WHAT TO PRODUCE: Sift the listing for lines that hold the string "still" and pull them out.

DATA SHOWN:
+--
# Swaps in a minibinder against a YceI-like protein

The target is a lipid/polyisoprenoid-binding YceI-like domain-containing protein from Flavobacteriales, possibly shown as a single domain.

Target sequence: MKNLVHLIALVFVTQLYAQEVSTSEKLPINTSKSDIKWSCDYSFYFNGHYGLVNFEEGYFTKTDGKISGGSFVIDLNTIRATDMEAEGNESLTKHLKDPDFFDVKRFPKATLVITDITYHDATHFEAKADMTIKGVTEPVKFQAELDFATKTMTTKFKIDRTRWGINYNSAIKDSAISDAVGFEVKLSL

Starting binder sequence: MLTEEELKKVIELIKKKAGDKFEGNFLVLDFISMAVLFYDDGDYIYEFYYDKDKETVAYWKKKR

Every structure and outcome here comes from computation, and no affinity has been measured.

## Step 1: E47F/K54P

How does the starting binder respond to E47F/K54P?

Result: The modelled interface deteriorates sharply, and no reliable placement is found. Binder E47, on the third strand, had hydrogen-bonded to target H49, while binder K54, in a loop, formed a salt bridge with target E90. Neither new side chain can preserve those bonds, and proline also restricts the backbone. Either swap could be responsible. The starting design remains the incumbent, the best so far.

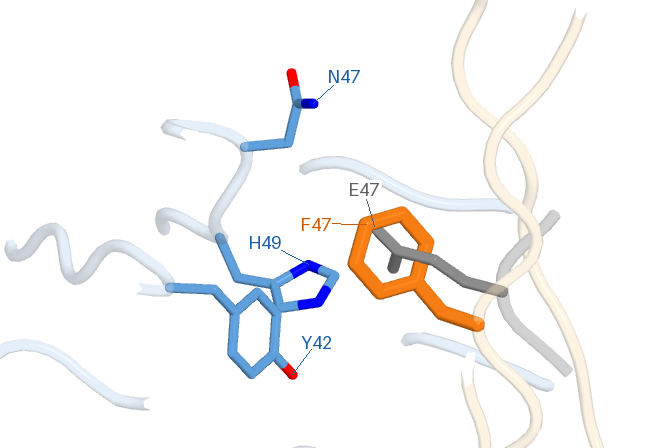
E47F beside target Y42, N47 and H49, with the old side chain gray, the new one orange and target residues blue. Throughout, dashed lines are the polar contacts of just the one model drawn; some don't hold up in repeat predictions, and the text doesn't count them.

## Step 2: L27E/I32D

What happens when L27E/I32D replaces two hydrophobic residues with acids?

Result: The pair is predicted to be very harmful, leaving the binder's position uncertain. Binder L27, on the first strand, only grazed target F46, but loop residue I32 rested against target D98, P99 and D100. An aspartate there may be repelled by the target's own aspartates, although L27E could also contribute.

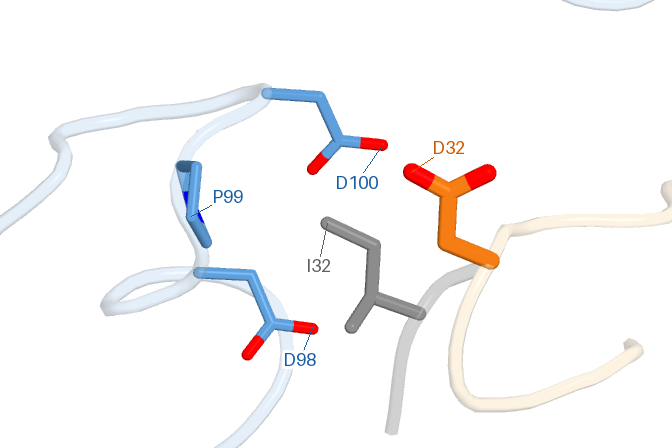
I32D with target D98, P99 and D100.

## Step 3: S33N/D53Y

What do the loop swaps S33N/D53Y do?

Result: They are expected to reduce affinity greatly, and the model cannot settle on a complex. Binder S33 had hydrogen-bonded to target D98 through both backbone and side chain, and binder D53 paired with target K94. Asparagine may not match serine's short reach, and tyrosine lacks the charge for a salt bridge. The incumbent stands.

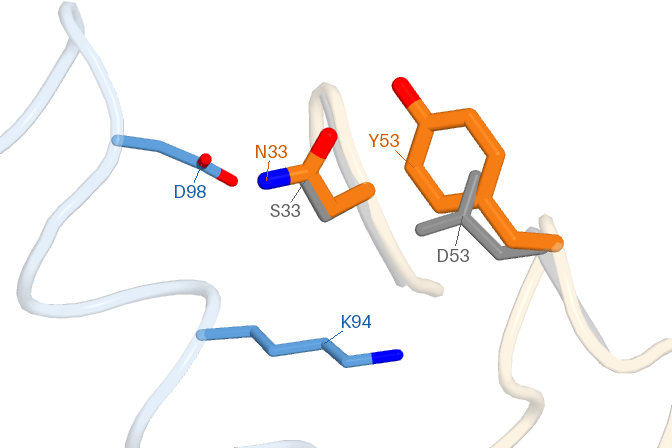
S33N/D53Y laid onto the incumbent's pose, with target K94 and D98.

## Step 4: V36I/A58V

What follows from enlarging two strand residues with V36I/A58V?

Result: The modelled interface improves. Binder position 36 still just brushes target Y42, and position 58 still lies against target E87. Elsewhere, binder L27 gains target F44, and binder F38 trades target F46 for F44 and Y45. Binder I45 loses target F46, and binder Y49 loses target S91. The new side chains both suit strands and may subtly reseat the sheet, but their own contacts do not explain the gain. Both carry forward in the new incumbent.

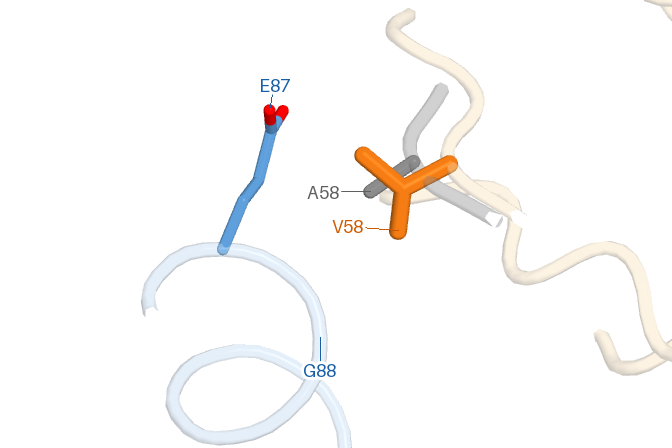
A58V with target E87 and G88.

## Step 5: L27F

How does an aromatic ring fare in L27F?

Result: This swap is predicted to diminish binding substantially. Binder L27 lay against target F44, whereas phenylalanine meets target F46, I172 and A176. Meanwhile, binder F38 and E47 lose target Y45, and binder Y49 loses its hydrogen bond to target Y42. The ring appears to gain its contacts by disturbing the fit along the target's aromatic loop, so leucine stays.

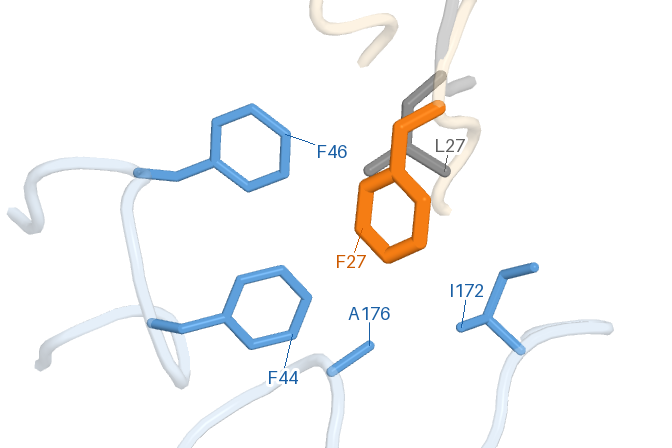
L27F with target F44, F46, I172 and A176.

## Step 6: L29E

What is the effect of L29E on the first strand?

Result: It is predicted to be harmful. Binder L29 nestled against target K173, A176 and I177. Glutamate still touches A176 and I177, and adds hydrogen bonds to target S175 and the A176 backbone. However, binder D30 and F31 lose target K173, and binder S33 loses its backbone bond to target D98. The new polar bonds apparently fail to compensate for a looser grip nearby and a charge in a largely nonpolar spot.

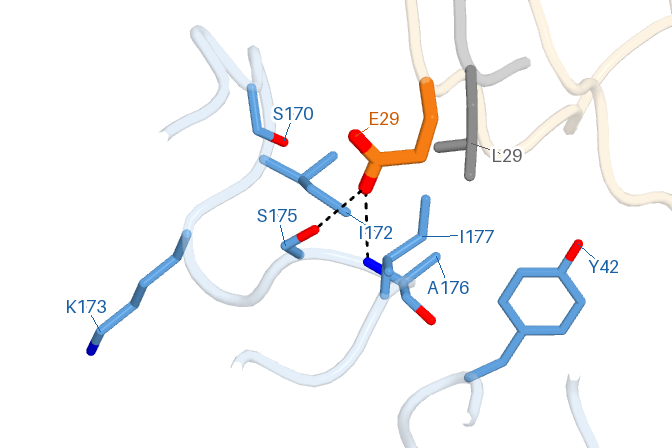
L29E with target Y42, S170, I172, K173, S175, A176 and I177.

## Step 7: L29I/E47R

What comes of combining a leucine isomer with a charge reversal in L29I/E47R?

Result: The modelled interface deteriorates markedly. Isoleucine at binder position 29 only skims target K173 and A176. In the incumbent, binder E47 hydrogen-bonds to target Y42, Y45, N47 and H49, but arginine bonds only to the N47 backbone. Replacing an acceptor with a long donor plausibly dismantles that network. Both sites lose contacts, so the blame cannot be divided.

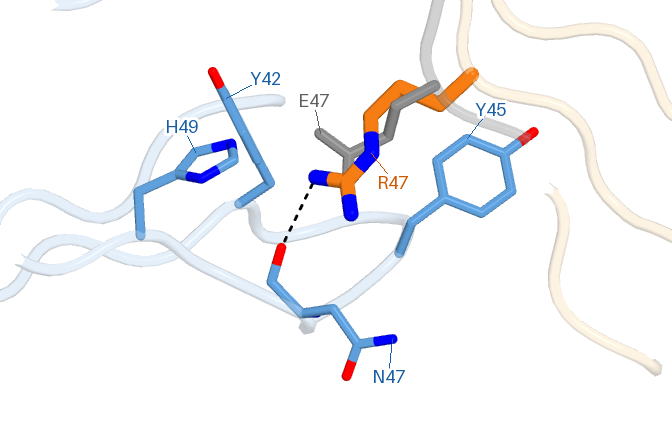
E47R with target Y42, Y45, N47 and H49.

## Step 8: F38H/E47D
+--
RESULT OF THIS EXERCISE:
Result: The modelled interface improves. Binder position 36 still just brushes target Y42, and position 58 still lies against target E87. Elsewhere, binder L27 gains target F44, and binder F38 trades target F46 for F44 and Y45. Binder I45 loses target F46, and binder Y49 loses target S91. The new side chains both suit strands and may subtly reseat the sheet, but their own contacts do not explain the gain. Both carry forward in the new incumbent.
Result: It is predicted to be harmful. Binder L29 nestled against target K173, A176 and I177. Glutamate still touches A176 and I177, and adds hydrogen bonds to target S175 and the A176 backbone. However, binder D30 and F31 lose target K173, and binder S33 loses its backbone bond to target D98. The new polar bonds apparently fail to compensate for a looser grip nearby and a charge in a largely nonpolar spot.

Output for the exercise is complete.